(Records for the task)

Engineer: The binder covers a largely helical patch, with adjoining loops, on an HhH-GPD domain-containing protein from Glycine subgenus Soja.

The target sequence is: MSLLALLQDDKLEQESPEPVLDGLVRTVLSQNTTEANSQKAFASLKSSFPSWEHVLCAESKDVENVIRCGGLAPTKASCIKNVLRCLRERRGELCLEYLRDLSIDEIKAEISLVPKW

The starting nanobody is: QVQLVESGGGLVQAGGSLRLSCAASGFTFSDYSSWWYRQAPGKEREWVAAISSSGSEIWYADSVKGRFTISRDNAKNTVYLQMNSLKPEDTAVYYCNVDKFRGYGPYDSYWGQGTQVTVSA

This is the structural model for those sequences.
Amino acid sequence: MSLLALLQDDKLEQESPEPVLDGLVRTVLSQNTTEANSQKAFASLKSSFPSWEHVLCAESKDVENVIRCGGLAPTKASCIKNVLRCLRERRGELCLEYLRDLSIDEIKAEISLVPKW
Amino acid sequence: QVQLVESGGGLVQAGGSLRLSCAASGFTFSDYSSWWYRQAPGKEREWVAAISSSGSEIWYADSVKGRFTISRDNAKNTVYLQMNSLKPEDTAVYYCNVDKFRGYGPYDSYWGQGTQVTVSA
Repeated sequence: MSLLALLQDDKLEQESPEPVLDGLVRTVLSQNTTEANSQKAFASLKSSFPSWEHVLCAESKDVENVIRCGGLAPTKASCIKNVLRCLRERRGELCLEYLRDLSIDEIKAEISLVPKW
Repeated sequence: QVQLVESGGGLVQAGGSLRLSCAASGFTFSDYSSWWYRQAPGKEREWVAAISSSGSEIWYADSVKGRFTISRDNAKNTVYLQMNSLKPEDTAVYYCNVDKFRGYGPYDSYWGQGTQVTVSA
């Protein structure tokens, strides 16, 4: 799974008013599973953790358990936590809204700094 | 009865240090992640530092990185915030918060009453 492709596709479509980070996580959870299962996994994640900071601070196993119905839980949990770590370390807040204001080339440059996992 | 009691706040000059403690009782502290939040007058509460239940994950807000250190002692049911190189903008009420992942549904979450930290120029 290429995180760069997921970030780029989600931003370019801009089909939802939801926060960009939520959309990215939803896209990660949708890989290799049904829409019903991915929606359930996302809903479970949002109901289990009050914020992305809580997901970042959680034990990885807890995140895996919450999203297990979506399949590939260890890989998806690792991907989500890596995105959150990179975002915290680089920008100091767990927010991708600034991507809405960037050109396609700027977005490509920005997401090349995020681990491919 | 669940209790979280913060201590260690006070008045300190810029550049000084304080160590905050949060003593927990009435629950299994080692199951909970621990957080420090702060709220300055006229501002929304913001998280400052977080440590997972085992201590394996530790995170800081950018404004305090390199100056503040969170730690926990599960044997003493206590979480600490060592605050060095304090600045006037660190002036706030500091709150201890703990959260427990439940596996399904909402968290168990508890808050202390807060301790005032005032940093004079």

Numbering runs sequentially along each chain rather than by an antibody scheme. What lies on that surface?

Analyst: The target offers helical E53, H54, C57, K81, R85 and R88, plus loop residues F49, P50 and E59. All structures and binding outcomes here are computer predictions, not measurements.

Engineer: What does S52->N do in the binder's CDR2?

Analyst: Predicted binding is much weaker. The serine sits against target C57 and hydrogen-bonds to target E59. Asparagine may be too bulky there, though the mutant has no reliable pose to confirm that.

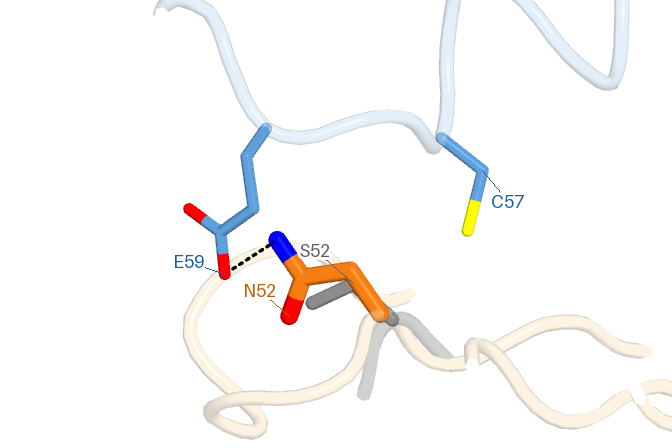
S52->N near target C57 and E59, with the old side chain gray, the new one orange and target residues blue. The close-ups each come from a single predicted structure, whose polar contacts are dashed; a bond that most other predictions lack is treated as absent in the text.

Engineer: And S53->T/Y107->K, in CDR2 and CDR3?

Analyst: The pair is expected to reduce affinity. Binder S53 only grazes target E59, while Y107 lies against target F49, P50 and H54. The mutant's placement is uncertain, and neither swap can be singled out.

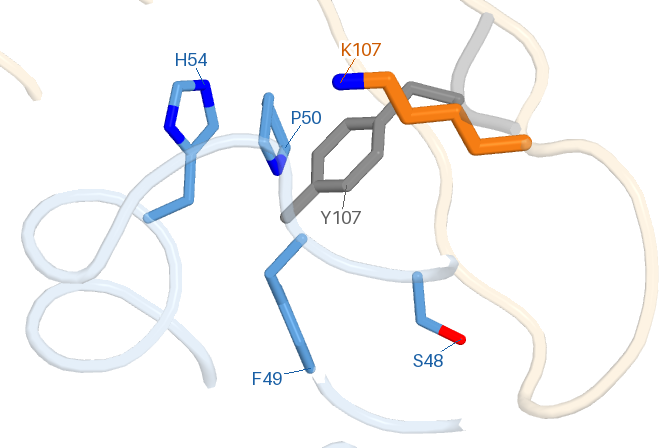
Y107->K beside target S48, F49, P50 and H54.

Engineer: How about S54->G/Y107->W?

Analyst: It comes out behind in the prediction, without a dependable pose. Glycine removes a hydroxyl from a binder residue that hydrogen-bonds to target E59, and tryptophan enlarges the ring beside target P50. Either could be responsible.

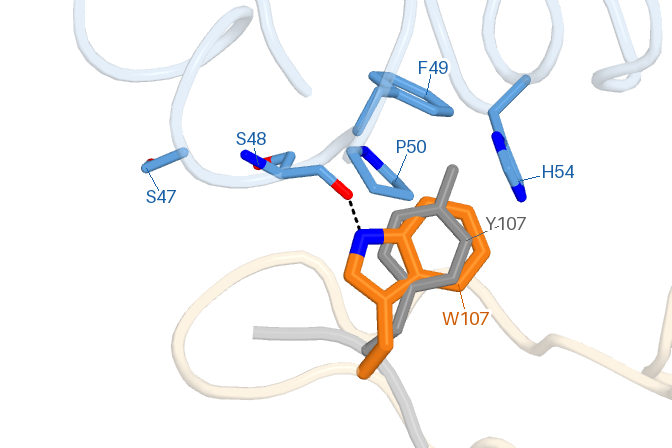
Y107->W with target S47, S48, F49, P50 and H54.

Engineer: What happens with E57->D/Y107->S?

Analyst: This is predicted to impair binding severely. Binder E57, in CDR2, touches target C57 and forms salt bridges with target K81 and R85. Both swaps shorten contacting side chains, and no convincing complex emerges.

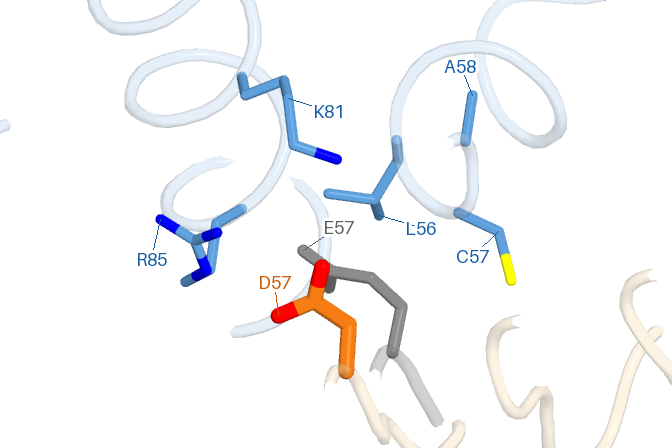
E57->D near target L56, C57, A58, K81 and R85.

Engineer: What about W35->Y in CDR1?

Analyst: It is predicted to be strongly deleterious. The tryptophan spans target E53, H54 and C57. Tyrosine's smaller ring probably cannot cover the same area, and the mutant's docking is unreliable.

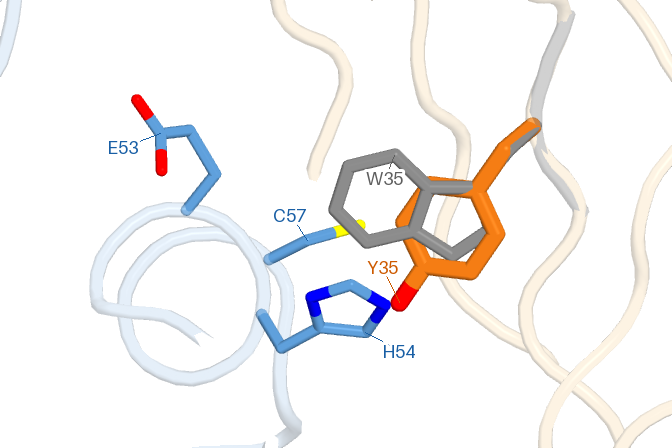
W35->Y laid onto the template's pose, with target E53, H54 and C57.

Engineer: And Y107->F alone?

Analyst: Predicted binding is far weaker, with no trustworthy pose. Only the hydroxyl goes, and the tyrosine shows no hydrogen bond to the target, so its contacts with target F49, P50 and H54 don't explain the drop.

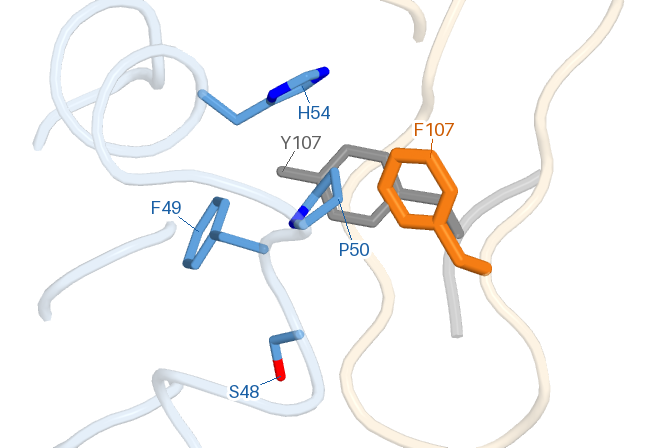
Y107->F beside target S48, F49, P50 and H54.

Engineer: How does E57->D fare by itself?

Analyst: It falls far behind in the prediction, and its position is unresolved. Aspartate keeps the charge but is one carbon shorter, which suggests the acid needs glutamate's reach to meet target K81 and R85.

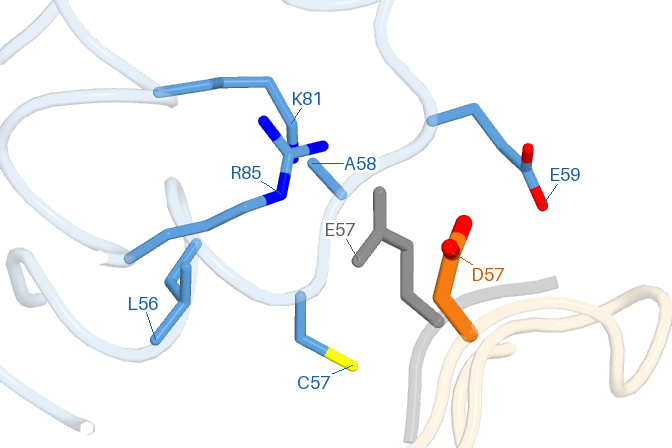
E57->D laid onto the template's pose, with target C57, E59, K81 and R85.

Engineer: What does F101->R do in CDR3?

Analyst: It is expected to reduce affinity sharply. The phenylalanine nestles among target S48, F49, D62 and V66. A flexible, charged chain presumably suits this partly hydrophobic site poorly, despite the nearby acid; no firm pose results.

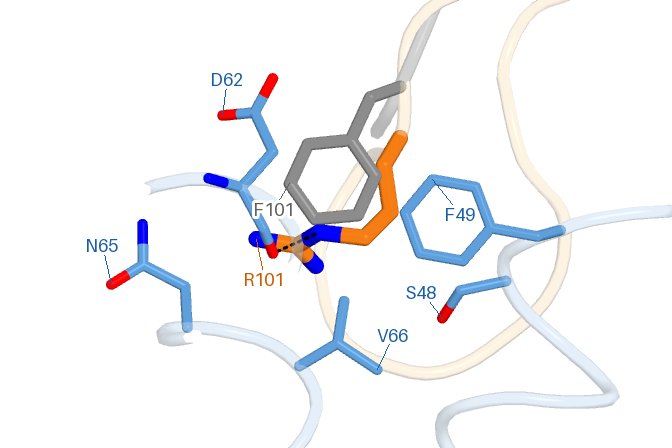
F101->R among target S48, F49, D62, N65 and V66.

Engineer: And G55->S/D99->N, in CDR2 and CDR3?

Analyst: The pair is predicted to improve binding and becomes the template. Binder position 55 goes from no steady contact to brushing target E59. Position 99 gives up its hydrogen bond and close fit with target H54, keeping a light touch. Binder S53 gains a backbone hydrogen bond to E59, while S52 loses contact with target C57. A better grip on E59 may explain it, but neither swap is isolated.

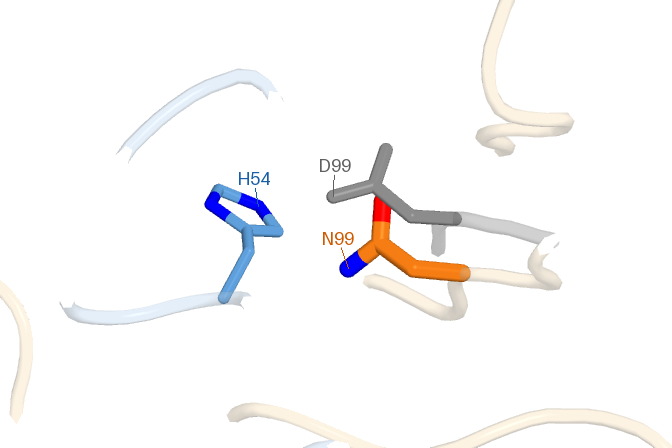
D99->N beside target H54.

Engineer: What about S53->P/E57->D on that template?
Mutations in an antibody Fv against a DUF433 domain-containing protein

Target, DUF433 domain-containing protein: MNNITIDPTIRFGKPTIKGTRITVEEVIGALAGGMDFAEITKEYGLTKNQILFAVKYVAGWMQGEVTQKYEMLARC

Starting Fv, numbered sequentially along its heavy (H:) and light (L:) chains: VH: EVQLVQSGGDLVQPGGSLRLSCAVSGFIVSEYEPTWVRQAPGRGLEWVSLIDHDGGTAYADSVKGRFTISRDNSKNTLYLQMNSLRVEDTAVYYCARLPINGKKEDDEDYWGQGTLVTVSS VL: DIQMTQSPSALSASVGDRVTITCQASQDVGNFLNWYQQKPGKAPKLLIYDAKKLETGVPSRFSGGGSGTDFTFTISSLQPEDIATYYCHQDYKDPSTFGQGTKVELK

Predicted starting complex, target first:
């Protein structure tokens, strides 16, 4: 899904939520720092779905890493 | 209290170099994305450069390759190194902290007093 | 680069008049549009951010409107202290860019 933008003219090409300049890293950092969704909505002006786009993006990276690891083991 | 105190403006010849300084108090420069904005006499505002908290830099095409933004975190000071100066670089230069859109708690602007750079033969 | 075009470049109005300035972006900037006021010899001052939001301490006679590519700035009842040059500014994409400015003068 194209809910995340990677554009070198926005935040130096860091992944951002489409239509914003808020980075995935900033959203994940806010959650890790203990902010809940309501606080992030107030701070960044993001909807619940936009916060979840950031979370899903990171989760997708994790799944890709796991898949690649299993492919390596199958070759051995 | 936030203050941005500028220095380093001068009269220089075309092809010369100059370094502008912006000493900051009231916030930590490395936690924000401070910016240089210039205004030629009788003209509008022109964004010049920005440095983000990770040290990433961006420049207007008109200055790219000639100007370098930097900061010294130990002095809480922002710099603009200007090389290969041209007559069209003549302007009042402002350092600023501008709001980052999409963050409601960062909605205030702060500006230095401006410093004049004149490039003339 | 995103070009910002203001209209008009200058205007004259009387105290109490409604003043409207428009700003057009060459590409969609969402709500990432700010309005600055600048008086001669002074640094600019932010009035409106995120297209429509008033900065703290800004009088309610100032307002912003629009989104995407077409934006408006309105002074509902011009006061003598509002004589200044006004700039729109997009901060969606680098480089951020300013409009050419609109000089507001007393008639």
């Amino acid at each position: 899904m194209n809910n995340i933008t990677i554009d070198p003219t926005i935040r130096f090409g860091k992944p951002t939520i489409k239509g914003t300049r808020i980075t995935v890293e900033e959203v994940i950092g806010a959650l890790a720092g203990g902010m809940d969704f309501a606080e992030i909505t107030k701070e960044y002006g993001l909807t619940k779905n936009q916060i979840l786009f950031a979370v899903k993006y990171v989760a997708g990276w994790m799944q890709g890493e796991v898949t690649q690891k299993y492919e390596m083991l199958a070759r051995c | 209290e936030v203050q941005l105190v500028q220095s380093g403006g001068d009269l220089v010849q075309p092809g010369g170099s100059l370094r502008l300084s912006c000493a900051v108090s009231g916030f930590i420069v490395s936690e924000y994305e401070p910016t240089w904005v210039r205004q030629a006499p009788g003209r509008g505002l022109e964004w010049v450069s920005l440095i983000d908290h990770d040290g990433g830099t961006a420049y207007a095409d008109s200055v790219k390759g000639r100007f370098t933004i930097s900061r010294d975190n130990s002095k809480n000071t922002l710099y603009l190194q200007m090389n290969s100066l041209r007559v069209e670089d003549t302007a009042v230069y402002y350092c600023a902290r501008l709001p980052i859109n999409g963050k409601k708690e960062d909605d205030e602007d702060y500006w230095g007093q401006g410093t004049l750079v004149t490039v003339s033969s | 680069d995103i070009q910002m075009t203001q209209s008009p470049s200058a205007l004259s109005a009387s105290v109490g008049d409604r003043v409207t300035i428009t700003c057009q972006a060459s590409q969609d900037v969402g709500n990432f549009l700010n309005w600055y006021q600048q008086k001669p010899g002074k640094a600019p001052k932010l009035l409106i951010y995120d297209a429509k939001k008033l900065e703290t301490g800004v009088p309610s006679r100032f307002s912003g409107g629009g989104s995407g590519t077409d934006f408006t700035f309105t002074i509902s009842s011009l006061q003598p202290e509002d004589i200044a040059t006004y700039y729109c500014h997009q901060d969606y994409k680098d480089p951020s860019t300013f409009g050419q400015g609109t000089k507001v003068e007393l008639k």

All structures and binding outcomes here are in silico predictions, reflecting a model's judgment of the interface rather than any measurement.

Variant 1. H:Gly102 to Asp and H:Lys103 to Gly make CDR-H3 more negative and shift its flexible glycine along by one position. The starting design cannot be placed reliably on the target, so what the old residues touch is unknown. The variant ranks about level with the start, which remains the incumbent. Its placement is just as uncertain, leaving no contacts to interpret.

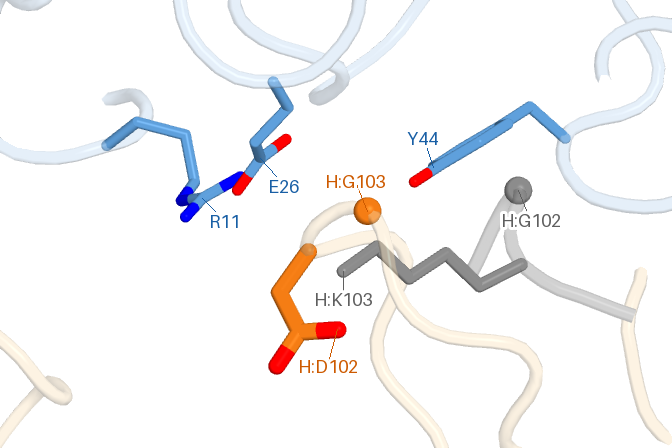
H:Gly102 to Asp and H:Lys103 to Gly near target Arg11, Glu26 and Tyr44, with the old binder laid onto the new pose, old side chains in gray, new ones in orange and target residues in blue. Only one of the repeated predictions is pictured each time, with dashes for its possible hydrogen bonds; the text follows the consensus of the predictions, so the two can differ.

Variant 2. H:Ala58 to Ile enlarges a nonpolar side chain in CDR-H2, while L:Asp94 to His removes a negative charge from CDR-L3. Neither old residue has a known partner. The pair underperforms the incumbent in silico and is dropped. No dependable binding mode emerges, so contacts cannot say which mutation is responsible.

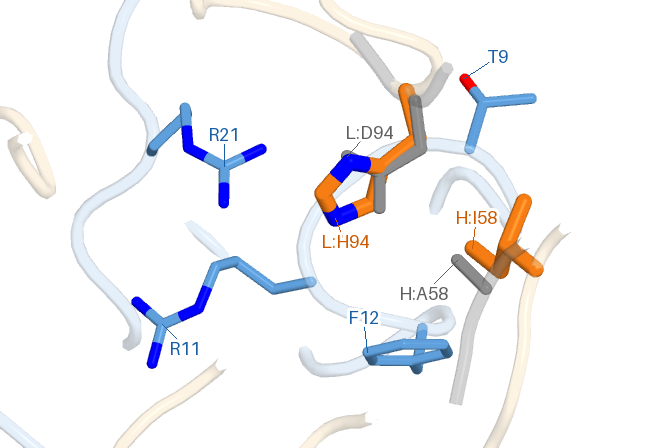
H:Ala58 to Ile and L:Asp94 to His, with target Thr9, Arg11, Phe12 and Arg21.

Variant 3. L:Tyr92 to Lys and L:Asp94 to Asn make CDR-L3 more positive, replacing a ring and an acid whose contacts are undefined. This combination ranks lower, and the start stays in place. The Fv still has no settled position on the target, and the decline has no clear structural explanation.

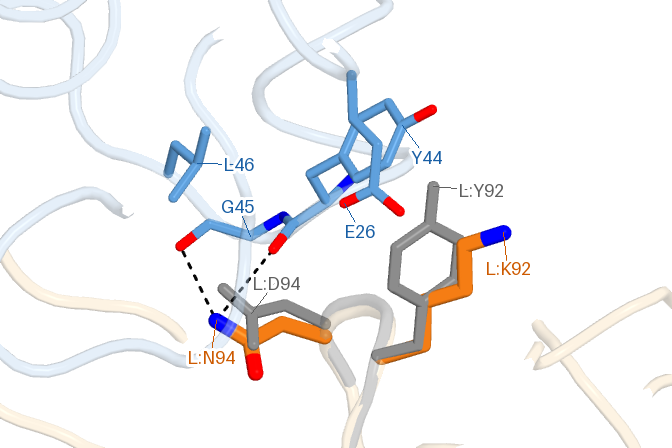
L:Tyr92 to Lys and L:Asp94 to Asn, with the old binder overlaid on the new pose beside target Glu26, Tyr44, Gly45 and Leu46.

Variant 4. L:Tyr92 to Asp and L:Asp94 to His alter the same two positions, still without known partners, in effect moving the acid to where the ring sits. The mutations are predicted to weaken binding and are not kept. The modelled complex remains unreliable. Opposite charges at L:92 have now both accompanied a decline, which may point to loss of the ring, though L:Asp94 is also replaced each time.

(End Records for the task)

In the records above, copy exactly everything from the line that has "Engineer: How about S54->G/Y107->W?" down to the line that has "Analyst: This is", both ends included, and leave out the pictures.

Engineer: How about S54->G/Y107->W?

Analyst: It comes out behind in the prediction, without a dependable pose. Glycine removes a hydroxyl from a binder residue that hydrogen-bonds to target E59, and tryptophan enlarges the ring beside target P50. Either could be responsible.

Y107->W with target S47, S48, F49, P50 and H54.

Engineer: What happens with E57->D/Y107->S?

Analyst: This is predicted to impair binding severely. Binder E57, in CDR2, touches target C57 and forms salt bridges with target K81 and R85. Both swaps shorten contacting side chains, and no convincing complex emerges.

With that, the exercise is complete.